Oliza shook her head. “If all I wanted was to be safe from my magic, that would be the answer—but if I
must
do this, make this choice, then I want more to show for it than survival. The Obsidian guild has been abused by the Cobriana for millennia. Anjay Cobriana promised them equality, but his death destroyed that chance. My father was pledged to a white viper, and then ended up executing her. I have a chance to make this right.”

 

Oh, Oliza, there is no way to make this right.

“Ahnleh …”

What could a mortal say to the merciless Fate?

I forced myself to my feet.

A'le-Ahnleh
was the traditional end to a prayer. By the will of Fate.

“A'le-la,”
I whispered defiantly.

By
my
will.

I had plans to make.

 

When Nicias returned to Wyvern's Court, his steps were heavy with sorrow and exhaustion, and his beautiful eyes were distant.

“My love,” I said, greeting him.

He leaned against me. “I spoke to Oliza. She will be here in the morning and will speak to her parents, and then she will make the announcement of her return in the evening.”

I wrapped my arms around him. “It's all right,” I said. “We will make it all right. But you should rest for now.”

He took a deep breath and whispered, “Stay with me tonight?”

“Yes,” I said, the word a prayer. “Tonight.”

And then, the next day, I would lose him.
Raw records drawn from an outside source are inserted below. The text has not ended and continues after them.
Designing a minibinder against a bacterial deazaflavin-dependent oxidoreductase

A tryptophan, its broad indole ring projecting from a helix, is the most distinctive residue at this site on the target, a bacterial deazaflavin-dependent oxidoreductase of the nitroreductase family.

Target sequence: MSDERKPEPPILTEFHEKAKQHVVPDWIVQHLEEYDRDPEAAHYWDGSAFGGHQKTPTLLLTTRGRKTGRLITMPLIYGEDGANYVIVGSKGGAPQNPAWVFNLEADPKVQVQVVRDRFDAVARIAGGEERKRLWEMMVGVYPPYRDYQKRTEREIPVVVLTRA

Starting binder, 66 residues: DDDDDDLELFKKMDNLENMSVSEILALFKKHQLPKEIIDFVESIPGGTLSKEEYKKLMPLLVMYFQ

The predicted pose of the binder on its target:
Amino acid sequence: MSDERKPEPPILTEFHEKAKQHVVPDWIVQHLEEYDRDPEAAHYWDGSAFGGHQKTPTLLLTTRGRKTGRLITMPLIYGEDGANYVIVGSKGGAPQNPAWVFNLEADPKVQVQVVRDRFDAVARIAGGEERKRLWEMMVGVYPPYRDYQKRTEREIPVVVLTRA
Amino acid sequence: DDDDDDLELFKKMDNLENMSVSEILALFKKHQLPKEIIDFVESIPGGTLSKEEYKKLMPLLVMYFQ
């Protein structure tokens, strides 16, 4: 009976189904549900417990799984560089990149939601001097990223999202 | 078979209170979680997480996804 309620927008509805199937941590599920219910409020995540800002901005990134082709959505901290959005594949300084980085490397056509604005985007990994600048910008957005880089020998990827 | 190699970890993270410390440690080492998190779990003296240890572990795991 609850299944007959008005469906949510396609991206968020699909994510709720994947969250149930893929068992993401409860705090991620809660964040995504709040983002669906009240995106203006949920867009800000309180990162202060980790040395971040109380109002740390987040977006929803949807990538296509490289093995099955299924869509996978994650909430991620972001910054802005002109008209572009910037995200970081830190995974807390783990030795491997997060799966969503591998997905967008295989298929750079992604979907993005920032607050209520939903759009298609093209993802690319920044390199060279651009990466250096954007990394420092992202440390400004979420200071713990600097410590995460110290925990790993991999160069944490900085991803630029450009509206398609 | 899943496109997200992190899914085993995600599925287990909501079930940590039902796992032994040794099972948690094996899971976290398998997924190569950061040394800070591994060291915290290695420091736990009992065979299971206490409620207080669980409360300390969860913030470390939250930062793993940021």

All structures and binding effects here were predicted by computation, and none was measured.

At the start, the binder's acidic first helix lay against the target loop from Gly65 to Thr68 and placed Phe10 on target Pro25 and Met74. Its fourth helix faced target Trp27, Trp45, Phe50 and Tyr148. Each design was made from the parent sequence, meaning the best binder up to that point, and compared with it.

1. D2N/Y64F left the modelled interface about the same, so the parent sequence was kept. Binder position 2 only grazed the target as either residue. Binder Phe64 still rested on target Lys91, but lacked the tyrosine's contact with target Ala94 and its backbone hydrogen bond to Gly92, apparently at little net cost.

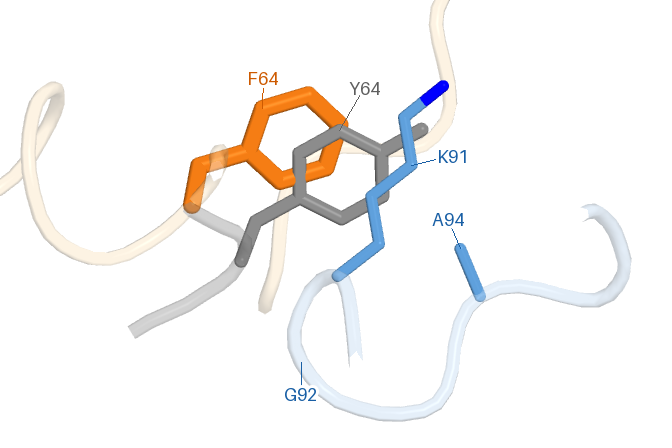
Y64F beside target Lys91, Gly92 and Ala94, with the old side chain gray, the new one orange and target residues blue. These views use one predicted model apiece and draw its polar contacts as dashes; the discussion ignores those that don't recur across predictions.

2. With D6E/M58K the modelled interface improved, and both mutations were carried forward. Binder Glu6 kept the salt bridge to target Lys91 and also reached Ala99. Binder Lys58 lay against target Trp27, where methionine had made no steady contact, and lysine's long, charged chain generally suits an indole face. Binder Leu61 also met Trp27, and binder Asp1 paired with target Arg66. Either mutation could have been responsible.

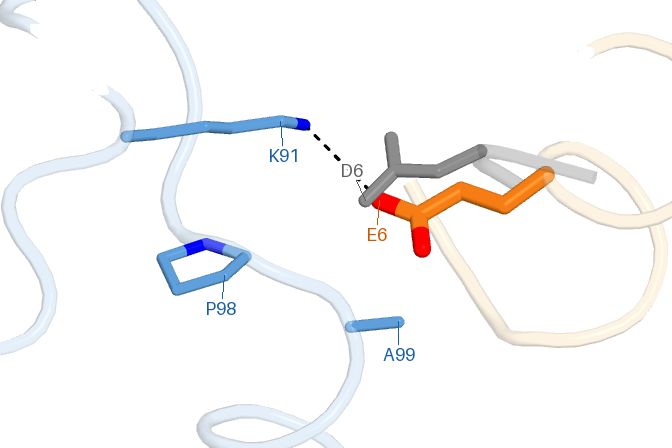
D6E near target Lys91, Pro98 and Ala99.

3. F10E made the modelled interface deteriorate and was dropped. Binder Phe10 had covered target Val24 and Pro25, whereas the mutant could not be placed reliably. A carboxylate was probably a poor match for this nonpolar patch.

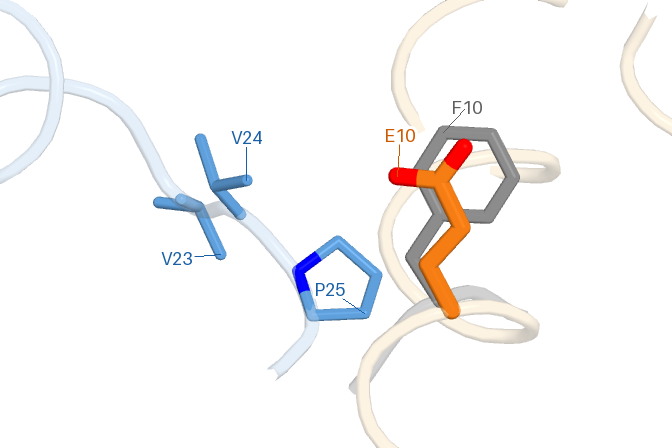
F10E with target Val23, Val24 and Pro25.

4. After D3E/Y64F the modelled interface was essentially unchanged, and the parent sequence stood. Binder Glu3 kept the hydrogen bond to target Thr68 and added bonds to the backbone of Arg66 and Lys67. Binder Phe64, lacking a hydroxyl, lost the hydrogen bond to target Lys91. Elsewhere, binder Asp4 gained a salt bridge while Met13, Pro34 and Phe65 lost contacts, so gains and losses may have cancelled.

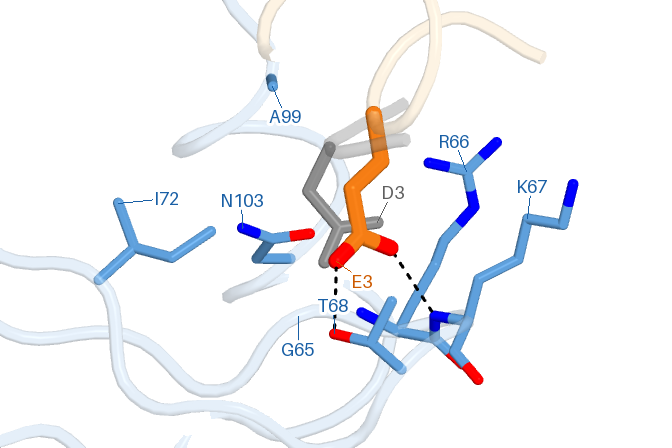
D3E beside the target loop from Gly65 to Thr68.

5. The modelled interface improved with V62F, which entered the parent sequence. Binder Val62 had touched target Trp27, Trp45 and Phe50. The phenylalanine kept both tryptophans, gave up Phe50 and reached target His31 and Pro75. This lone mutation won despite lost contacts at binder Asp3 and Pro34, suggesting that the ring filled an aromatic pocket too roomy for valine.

He lowered his head, and we kissed. It was sweet, and gentle, and it made tears come to my eyes.

“Just hold me,” I said. “I love you. Please believe that. Please trust me. I love you. I have always loved you.”

He kissed me again and then picked me up in his arms and carried me inside to his bed.
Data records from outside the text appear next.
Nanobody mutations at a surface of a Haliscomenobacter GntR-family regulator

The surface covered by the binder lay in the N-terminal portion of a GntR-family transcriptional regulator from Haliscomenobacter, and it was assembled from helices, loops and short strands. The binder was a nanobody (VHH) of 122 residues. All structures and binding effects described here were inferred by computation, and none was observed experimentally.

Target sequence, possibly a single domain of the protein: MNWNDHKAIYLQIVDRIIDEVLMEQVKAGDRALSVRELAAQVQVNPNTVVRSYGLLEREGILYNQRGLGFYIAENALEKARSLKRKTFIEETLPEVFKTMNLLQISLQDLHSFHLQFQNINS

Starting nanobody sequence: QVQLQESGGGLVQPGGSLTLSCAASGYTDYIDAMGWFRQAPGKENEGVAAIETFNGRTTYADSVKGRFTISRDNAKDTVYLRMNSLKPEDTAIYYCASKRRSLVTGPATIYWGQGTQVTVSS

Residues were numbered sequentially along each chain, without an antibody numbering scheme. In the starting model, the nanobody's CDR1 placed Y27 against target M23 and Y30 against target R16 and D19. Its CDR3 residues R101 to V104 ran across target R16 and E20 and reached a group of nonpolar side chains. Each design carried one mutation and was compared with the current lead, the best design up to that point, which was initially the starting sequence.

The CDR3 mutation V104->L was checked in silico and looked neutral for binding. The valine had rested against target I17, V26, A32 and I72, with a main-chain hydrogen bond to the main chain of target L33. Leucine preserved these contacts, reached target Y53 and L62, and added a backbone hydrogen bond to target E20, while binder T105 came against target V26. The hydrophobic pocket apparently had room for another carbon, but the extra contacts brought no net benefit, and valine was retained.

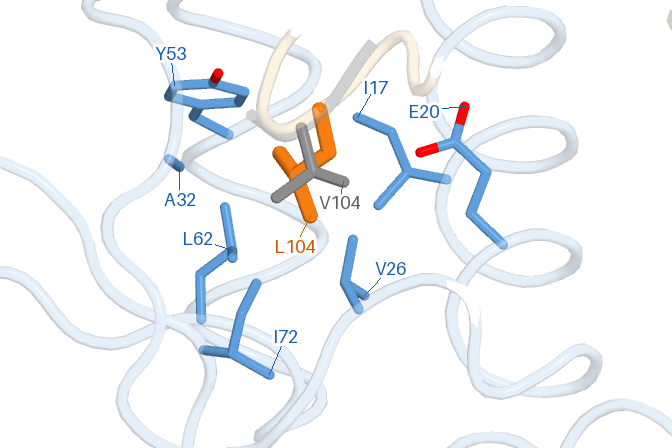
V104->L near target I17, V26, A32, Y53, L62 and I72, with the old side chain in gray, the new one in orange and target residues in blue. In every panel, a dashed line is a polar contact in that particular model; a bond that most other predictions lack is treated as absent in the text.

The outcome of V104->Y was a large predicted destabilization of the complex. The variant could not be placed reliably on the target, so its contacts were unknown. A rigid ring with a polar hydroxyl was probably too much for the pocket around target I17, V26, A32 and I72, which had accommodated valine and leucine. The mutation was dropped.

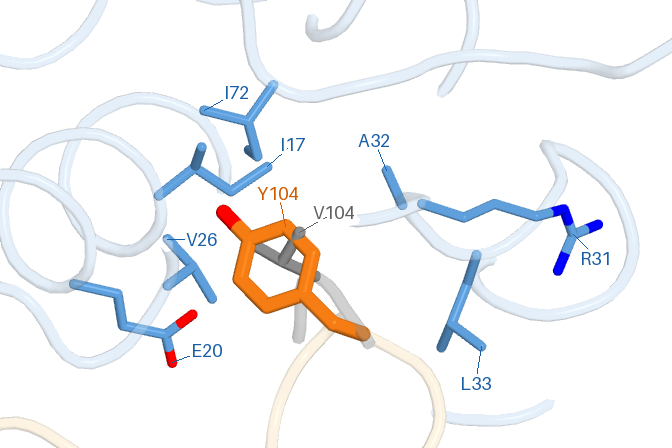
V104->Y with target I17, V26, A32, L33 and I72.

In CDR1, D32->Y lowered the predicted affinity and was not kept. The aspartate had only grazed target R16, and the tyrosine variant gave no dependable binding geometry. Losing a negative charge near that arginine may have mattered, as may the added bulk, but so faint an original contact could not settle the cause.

We wove between us the magic known by every lover—that powerful spell of passion. We slept side by side beneath soft blankets. We dreamed, accompanied by the music of our breath and heartbeats.

Peregrine and gyrfalcon wings, hair like sunlight tangled with strands the deep tone of a cobra's scales, skin like alabaster next to skin the color of honey, coated with a sheen of sweat. This was bliss.

The morning came too soon.

I dressed and then pulled open a drawer in the bedside table. Silently, I removed a small bundle, which Nicias had brought back from Ahnmik at the behest of my mother, and which had remained here in his home. I had not wanted it.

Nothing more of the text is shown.